We kayaked Maule River because—in order to overcome the lack of road access to the forestry economy—it felt necessary to experience the breadth of the plantations first-hand, outside of statistics and maps. As it turns out, the most effective counterpoint to the statistics of research lay in the slow, steady movement of the water as we rounded each bend, revealing yet another hillside of Monterey pine planted in regular grids and evenly spaced rows. This was not
a temperate rainforest. I had convinced myself that we might hike up one of the valleys and find a remnant forest, a piece of forest that didn’t make the cut. A leftover. We asked our guide Pablo if he knew of such a place, perhaps where even one nurse tree might have been left standing. Pablo was not only puzzled by the question, but even after running through all the translations of “remnant” he found it hard to understand what we meant by “forest.” To his mind, we were in a forest, a distinct attraction that encouraged tourism. But a plantation is not a forest.
Maule River bends and twists through gentle slopes traced only by thick bands of silvery eucalyptus and shadowy pine. Strips are miles wide, often covering entire hillsides in a moiré of singular logistics. Oftentimes, decimated traces mark the boundary of each band, revealing the destruction of felling, a brutal suggestion of the submission of the environment to industry. The demarcations between species are a map of global consumer trends, the shifting demand for short-fiber wood chips. Eucalyptus, the fiber that supplies high-grade paper products was replaced by pine, as human consumption shifts towards demand for lower grade pulp—newsprint and toilet paper. The pine economy now accounts for 95 percent of Chilean exports, which reminds us that supply chains must expand to include environmental practices.
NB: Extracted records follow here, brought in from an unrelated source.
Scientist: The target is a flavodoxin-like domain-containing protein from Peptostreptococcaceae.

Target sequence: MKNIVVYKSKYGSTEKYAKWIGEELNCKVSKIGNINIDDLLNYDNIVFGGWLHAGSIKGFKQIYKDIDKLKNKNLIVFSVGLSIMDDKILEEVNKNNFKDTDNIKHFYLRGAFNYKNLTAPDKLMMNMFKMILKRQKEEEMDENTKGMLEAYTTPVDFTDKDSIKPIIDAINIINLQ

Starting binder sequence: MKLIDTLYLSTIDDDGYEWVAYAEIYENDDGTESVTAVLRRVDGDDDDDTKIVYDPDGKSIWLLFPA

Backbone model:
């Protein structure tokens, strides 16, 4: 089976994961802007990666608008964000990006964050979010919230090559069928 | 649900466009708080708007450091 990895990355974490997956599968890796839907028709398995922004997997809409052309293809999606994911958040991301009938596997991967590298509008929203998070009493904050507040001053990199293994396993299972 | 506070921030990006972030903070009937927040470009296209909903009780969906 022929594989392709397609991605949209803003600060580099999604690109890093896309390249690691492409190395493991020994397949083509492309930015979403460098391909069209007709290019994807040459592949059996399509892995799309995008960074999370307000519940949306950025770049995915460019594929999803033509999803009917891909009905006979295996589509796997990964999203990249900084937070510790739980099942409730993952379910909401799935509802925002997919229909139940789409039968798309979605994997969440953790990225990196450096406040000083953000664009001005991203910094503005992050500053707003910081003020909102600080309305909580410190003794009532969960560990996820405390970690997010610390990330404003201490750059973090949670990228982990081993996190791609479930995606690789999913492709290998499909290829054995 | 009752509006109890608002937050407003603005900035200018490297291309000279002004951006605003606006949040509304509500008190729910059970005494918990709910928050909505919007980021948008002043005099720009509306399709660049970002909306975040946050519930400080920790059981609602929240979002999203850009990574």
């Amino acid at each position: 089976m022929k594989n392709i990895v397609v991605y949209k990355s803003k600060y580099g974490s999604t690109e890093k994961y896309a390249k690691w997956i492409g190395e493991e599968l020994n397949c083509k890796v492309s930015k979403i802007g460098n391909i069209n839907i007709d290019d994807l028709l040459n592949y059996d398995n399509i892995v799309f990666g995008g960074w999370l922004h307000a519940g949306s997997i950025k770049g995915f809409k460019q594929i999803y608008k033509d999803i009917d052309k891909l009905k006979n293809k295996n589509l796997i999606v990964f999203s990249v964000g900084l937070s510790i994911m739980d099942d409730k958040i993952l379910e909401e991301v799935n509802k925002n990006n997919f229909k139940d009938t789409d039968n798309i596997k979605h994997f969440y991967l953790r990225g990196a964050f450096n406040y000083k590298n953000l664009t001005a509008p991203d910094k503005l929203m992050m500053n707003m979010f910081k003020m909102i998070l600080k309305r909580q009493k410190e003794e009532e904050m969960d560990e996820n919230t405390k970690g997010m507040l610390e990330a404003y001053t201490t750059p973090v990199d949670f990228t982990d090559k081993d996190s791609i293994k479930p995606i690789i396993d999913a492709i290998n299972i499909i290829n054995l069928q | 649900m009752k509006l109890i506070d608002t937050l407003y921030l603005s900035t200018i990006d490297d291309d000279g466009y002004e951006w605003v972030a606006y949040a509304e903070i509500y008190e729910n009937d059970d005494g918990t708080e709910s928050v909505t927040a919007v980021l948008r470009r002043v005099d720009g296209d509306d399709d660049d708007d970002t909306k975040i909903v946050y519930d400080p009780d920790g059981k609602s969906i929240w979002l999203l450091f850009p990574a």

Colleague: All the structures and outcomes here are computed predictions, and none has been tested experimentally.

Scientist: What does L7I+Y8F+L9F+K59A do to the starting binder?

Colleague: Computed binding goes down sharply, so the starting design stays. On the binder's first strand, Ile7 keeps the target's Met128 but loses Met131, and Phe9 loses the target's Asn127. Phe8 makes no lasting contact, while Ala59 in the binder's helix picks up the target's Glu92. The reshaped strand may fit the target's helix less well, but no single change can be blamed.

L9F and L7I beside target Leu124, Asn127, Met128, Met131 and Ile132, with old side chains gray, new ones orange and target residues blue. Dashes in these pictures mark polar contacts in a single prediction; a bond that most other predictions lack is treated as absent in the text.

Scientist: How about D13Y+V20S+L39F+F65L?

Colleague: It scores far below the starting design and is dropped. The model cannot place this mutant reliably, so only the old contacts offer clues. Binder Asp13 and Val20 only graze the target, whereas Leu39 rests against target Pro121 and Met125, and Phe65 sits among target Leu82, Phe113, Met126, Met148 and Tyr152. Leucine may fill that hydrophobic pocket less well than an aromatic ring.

Individual pines are owned by Celulosa Arauco y Constitución, more commonly known only as Arauco Wood, yet they disown the excessive pollution created by growing and extracting each tree.
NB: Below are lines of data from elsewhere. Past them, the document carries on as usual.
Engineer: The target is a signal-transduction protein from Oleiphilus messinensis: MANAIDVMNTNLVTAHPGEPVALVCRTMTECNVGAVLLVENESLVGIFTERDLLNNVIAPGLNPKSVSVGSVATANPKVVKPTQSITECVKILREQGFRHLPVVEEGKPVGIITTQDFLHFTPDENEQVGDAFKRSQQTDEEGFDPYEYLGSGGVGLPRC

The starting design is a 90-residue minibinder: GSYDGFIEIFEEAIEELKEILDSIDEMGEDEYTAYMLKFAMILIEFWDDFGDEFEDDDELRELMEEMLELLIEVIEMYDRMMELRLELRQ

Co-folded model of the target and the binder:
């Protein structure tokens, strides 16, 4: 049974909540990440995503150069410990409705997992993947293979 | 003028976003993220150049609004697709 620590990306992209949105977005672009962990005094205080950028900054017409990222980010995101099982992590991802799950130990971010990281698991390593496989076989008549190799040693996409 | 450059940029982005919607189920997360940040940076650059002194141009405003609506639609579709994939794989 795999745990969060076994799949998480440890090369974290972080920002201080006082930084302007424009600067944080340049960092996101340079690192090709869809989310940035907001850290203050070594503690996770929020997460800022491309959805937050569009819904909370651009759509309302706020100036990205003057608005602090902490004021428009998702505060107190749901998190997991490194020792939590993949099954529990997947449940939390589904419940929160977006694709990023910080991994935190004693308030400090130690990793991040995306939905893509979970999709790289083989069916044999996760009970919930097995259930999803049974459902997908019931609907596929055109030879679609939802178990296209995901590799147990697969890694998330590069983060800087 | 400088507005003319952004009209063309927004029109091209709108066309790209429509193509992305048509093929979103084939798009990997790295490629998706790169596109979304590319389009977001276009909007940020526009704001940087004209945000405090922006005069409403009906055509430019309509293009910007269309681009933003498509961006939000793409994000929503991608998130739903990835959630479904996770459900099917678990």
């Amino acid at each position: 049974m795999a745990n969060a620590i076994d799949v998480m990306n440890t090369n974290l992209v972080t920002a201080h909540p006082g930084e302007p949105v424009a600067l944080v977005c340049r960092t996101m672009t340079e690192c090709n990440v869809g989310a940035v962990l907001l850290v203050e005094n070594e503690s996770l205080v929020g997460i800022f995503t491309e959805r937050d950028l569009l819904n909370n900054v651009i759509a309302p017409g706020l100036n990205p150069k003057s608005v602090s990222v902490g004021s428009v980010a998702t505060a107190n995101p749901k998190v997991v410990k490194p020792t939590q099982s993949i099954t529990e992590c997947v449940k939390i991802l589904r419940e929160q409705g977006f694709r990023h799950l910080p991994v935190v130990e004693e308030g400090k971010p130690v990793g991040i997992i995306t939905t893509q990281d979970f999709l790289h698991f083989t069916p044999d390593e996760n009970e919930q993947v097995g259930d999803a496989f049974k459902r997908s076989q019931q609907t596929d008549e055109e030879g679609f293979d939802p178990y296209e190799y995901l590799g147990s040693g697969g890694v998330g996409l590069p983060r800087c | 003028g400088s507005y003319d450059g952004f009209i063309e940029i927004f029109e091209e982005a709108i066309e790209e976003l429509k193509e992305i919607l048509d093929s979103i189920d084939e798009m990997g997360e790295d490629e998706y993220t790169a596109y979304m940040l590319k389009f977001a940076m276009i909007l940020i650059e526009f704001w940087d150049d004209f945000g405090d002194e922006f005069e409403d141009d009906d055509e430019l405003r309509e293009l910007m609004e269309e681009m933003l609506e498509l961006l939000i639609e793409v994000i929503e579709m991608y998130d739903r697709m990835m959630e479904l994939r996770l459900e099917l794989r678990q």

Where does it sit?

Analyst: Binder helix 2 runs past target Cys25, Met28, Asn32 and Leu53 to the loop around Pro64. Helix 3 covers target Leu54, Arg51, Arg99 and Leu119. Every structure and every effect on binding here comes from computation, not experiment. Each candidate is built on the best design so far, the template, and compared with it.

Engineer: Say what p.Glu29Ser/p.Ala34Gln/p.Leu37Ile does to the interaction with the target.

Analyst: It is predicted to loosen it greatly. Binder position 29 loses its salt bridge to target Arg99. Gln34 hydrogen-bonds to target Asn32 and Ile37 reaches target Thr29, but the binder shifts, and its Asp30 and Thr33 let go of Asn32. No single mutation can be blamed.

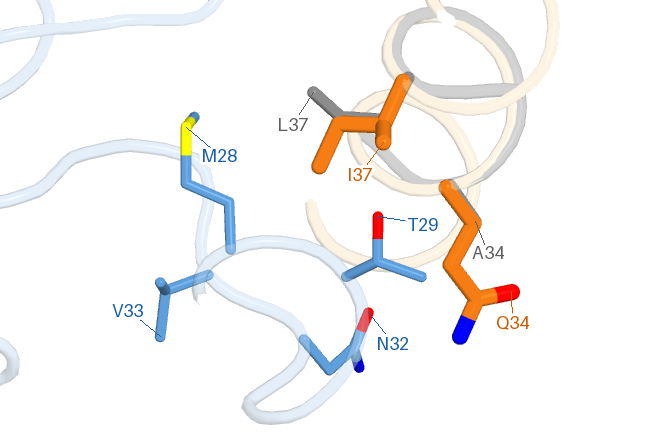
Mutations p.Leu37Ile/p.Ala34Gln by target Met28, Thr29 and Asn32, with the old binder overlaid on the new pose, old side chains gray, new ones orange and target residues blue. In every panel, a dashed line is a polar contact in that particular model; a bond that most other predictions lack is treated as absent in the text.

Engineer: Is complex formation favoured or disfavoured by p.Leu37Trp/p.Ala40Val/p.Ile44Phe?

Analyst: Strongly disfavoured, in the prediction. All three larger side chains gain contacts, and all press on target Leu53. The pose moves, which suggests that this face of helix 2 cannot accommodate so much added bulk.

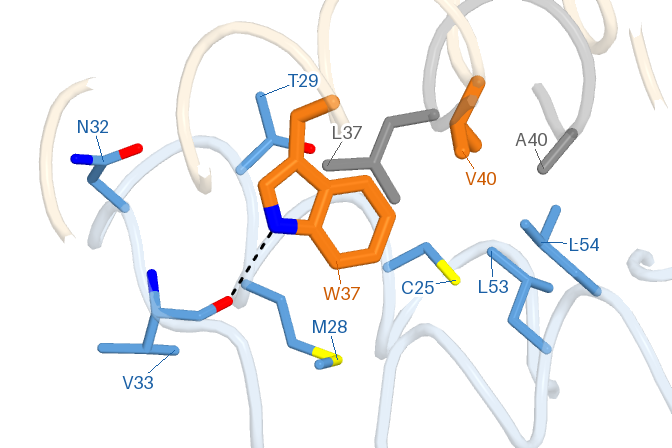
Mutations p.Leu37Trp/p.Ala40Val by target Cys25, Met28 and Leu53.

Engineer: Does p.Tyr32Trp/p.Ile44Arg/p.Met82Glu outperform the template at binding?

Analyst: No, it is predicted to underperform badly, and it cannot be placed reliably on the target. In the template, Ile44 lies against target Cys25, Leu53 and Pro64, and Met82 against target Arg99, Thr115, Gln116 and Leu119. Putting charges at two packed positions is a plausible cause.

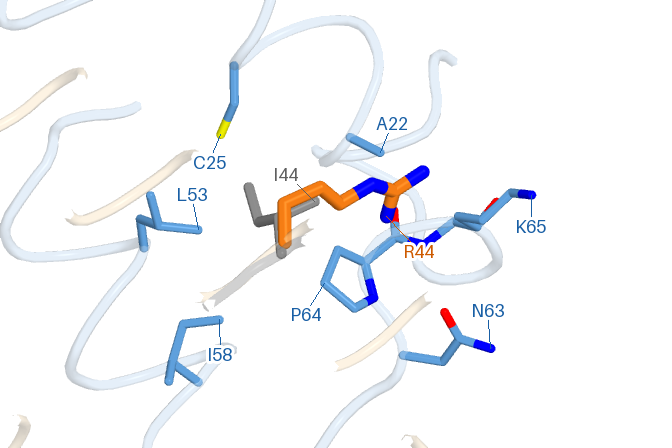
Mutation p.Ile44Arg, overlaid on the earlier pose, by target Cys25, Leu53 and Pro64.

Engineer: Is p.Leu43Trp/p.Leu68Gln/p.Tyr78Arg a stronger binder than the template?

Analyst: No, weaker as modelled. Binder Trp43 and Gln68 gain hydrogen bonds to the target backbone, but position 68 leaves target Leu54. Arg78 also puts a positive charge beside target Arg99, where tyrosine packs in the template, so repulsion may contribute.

During our stay, we met with Daniela Ruiz at one of Arauco’s nurseries. The nursery is the heart of the supply chain in the plantation economy. At present, Arauco plants 45 million pine trees and 20 million eucalyptus trees per year. These statistics are all taken from free manuals and advertising, the scope of the issues are in plain sight. At the nursery, Daniela is eager to discuss the “native planting” program as part of Arauco’s sustainability initiative. She offers us four native plants: Maitén, Quillay, Pelu, and Maqui, and asserts that under the program, Arauco now plants 100,000 natives each year. Daniela gifted us saplings, arranged in the center of their plastic pots, and described that it is frustrating for the scientists to work with native species, because it can take up to a year just to germinate seed, time that slows the working investment strategies. Further, because propagation is mostly achieved by seed, which makes it difficult to breed by clone. Clonal breeding emerges from a selection process that targets a single, individual plant and propagates artificially by asexual reproduction. In other words, it is a breeding strategy that ensures pure and stable lines that retain their original traits. Due to asexual reproduction, clones are immortal, and can be maintained indefinitely. The nursery supply has been reduced through technological prowess, such that only the best individual, selected by phenotype and cellulose production is clonally reproduced. A clone is a perfect object that can be analyzed by cost estimation and the logic of corporate culture. The achievements of Arauco are found in just two clones. Despite millions of hectares of coverage, the plantations in Chile are composed of only two plants.
Visiting the Arunco company greenhouses and nursery—
the epicenter of commercial forestry—a variety of ecological scales seem to converge here, as threads that tie together trade, ecology, nation, city,
niche, economy, and relations; a commodified multispecies display of how the local and the global unite.